Ambos se cayeron bien, por lo que a Mariana no le costó mucho entrar en materia. Empero, a lo largo de la conversación no consiguió averiguar nada que no supiese ya. Efectivamente, Rufino Ruz fue decayendo lentamente. A pesar de tener muchos conocidos a uno y otro lado de la frontera vino a dar en una especie de apatía que lo apartó de toda vida social; también afectó a su vida profesional, pero en este aspecto la conexión con su hijo y la necesidad de salir adelante le fueron dando aire.

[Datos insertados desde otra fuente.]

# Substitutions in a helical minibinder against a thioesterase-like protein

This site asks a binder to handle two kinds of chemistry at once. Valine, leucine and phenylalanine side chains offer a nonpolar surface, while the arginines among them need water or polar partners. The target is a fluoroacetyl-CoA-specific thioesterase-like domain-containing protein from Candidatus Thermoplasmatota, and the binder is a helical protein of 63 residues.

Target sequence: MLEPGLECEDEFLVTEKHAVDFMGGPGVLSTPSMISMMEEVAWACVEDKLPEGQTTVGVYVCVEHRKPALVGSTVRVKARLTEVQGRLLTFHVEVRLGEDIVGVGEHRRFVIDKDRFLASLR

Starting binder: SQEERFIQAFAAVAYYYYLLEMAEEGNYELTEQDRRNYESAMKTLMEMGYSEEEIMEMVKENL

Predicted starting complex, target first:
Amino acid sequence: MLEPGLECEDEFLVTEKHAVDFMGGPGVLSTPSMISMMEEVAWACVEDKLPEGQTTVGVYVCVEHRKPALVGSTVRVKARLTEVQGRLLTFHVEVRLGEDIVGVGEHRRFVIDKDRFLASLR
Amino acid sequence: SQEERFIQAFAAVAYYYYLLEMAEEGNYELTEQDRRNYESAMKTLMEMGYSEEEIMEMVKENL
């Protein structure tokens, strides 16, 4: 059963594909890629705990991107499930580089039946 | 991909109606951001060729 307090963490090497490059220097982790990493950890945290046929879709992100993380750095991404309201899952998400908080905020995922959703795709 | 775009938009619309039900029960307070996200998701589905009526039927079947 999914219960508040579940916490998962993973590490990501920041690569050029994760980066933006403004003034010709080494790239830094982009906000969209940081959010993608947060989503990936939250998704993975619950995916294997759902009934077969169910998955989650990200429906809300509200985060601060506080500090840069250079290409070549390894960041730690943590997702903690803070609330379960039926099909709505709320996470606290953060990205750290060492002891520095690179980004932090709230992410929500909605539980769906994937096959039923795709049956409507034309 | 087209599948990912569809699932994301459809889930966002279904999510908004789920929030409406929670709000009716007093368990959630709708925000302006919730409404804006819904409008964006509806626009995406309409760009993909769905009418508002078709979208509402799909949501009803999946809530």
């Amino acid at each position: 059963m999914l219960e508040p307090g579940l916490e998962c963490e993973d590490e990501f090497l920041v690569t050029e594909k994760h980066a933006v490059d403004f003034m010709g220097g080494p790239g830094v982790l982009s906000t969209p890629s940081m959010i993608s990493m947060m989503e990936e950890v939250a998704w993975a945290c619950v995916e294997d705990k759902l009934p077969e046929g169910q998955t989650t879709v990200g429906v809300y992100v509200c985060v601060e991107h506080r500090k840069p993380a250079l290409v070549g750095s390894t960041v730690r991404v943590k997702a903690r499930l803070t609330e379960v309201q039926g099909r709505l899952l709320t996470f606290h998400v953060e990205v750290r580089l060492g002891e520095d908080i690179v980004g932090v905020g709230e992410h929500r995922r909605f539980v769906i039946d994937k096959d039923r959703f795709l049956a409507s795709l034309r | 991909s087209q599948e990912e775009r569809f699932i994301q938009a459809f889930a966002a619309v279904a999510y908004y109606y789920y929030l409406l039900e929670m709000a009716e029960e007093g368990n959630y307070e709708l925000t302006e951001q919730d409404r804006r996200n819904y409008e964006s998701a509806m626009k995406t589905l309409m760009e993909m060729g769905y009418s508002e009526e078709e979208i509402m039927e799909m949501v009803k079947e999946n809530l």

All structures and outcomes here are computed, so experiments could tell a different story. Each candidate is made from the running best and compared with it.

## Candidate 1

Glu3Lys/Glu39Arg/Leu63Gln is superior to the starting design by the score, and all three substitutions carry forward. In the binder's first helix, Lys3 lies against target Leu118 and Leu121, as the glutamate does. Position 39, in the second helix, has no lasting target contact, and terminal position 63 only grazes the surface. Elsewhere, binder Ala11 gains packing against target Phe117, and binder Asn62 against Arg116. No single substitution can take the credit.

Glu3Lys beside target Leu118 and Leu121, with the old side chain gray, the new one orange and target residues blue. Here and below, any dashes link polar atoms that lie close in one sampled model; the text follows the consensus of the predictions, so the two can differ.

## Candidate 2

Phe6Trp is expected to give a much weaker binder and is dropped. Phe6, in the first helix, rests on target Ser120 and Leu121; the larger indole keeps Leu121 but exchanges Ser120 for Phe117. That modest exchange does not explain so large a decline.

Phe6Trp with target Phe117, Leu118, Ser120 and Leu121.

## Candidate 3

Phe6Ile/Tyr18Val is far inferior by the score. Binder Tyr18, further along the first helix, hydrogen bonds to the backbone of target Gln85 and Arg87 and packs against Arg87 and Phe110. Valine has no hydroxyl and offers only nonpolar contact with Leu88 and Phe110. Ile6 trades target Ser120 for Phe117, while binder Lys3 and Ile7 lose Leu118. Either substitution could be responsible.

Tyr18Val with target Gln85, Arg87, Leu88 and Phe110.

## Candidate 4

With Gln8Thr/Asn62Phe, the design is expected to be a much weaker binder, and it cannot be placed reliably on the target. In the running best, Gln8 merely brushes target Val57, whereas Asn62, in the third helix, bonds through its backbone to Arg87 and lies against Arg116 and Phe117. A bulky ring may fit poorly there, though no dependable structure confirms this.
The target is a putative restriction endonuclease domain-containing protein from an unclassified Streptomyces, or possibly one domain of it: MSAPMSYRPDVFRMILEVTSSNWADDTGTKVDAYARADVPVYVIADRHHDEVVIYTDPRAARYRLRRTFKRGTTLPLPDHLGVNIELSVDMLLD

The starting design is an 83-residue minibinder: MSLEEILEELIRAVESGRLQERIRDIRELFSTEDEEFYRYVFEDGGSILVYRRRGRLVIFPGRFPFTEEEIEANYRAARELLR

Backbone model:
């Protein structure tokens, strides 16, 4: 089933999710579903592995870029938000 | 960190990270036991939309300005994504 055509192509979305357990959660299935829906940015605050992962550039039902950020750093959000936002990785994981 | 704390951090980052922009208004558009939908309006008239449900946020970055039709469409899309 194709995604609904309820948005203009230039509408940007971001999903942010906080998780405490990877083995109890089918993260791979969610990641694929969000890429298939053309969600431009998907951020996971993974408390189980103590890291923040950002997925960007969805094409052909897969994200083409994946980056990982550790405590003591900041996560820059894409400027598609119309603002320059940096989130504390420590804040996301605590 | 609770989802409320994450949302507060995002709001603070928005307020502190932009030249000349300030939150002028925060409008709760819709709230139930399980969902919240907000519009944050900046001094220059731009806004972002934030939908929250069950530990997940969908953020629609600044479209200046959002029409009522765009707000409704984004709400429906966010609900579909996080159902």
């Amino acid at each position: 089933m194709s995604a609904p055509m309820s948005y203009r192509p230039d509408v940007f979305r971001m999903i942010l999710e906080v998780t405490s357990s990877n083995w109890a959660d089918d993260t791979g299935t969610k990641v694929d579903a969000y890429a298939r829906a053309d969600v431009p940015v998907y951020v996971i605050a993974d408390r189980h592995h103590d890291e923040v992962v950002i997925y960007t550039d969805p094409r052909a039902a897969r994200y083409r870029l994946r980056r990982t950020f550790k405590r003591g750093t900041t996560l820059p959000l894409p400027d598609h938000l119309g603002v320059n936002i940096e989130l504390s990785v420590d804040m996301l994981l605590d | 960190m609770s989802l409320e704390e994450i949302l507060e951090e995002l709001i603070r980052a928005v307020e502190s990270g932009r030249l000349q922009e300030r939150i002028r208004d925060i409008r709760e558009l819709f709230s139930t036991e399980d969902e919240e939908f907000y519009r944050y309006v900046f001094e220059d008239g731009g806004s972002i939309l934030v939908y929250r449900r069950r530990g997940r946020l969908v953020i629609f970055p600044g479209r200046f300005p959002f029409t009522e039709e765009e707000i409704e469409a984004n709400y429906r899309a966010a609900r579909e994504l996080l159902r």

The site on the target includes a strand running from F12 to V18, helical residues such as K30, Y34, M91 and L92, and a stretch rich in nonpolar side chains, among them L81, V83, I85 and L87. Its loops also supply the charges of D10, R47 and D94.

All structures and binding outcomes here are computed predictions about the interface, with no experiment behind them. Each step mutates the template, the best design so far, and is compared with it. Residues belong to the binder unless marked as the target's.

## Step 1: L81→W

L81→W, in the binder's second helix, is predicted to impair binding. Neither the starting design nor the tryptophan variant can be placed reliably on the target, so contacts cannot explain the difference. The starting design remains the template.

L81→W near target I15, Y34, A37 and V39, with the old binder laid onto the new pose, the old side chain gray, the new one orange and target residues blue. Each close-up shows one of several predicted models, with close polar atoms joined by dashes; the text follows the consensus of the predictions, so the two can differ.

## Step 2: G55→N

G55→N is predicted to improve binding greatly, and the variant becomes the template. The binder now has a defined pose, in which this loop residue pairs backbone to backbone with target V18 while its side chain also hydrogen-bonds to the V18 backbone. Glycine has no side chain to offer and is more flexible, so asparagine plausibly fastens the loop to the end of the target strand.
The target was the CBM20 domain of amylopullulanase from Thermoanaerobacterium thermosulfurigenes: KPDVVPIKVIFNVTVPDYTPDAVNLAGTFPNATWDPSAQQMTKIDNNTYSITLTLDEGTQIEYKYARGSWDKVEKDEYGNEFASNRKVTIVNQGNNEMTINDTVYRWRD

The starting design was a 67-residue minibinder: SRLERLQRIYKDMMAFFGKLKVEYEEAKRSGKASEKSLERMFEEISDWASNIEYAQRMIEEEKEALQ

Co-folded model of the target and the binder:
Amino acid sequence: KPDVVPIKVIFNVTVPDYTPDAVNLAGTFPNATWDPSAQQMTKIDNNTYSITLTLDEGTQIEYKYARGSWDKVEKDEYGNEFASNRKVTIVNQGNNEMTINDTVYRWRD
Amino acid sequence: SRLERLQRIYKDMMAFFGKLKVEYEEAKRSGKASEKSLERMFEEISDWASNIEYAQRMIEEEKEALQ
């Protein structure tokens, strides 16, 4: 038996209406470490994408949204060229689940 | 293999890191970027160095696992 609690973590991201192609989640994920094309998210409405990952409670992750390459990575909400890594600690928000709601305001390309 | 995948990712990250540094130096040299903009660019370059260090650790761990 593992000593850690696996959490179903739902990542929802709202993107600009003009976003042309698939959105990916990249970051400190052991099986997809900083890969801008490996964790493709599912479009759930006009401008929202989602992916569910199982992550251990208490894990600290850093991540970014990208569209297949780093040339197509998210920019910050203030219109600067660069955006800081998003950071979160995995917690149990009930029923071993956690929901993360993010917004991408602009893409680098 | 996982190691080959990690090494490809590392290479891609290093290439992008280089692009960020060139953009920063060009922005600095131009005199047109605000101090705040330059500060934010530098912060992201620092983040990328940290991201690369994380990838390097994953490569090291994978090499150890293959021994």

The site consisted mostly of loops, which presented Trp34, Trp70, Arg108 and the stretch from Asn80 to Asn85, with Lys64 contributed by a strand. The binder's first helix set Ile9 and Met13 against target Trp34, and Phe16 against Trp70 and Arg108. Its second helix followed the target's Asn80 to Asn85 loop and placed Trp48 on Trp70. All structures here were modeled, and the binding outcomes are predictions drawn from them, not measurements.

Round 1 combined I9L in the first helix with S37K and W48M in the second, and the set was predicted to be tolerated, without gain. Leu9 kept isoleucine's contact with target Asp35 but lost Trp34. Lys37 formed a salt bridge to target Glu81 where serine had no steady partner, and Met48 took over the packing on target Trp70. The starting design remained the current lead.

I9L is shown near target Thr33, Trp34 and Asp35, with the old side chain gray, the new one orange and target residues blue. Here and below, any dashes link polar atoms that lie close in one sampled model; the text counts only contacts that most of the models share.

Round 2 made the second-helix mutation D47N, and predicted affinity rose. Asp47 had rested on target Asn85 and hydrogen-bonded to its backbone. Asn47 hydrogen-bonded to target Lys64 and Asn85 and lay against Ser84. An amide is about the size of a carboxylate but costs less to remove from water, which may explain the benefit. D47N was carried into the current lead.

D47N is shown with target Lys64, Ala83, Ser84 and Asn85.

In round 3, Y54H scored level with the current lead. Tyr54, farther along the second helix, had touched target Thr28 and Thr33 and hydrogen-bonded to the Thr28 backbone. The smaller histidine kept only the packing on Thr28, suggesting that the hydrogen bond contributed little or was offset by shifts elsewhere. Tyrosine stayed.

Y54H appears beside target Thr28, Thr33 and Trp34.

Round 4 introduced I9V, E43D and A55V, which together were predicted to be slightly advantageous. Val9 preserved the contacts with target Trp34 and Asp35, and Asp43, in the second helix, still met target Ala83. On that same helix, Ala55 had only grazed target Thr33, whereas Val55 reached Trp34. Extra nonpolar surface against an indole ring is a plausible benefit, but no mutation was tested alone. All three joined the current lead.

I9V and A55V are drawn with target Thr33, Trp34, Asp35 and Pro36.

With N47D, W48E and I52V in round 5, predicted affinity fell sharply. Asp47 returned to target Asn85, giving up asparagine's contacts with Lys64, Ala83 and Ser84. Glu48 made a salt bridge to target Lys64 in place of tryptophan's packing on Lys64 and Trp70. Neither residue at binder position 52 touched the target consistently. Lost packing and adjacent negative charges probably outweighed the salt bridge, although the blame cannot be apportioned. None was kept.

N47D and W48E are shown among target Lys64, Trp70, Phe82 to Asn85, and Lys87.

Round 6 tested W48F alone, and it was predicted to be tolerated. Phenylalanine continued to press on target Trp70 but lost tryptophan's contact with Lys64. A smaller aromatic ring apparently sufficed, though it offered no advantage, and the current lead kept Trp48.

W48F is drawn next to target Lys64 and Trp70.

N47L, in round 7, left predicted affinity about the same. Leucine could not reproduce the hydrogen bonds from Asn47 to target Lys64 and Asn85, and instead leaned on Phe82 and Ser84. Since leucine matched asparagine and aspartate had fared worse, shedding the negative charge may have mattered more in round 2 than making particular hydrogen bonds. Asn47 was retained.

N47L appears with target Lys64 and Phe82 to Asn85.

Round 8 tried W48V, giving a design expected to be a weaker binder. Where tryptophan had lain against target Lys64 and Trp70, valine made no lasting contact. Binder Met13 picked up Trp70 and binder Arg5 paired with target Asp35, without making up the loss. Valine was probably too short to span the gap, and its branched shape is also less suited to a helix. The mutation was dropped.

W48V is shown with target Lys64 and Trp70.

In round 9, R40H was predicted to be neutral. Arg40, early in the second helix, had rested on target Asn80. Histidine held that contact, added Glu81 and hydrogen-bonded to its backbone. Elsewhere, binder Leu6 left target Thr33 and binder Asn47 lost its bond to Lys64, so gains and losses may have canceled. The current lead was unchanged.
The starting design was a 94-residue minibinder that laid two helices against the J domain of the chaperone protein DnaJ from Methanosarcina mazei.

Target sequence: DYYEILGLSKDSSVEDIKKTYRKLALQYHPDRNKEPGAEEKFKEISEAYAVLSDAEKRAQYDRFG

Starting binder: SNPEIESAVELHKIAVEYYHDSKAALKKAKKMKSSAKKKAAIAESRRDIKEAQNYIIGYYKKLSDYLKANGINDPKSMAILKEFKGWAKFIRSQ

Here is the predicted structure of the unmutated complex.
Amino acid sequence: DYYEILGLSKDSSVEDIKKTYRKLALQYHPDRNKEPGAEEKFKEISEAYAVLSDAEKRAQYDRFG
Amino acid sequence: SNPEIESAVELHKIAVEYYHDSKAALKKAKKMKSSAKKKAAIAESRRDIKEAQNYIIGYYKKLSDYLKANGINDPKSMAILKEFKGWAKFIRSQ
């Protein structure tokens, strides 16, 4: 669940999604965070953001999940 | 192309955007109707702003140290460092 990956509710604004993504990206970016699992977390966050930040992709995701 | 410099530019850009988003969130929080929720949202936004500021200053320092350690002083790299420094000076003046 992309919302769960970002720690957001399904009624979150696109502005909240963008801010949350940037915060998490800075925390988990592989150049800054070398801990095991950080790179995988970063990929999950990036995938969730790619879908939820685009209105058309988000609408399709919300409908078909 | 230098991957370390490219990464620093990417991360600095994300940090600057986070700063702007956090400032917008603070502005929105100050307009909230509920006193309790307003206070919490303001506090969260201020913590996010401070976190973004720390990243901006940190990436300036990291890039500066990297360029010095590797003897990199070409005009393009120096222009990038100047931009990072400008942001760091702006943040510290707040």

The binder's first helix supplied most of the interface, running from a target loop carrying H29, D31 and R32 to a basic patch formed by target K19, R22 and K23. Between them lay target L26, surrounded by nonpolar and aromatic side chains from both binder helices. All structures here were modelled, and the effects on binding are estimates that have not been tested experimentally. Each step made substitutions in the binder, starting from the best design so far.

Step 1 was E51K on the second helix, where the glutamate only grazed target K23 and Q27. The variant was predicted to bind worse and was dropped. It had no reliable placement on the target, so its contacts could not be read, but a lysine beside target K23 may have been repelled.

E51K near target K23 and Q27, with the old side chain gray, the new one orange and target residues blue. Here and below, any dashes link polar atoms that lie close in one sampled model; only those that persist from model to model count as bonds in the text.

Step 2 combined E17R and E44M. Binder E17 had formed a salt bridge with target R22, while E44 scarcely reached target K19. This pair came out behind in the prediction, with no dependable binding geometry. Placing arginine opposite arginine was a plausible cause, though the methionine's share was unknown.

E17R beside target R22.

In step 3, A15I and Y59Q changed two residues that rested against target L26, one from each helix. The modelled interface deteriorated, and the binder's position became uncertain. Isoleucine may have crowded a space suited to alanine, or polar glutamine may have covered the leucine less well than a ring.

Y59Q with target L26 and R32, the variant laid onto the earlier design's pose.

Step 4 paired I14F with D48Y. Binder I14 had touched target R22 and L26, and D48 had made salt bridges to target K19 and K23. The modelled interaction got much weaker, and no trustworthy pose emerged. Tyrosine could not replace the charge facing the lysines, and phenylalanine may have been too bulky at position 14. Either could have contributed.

—La necesidad los unió —explicaba Roberto; tenía una voz bronca, quizá por efecto del tabaco, pero cadenciosa, que emitía un sonido peculiar—. Ninguno de los dos era la alegría de la huerta y mi madre, que era mucho más animosa, se acabó acoplando a ambos. Yo recuerdo mi infancia con gratitud y entre los amigos del colegio y luego la pandilla lo pasé fenomenal, y no me afectaba mucho que mis padres fueran poco amigos de hacer vida social. La verdad es que estábamos un poco aislados, pero no nos faltó el afecto, aunque a mi hermano lo mimaron mucho más que a mí. Lo que pasa es que mi abuelo empezó a tener problemas de salud y por ahí perdió los pocos ánimos que le quedaban, lo cual no era el mejor estímulo para los demás y menos aún para mi padre.
A pesar de lo que contaba, era una historia más bien tristona, según pudo deducir Mariana; de la que cada hermano salió en una dirección. Roberto no entendía bien por dónde había acabado tirando Rodolfo.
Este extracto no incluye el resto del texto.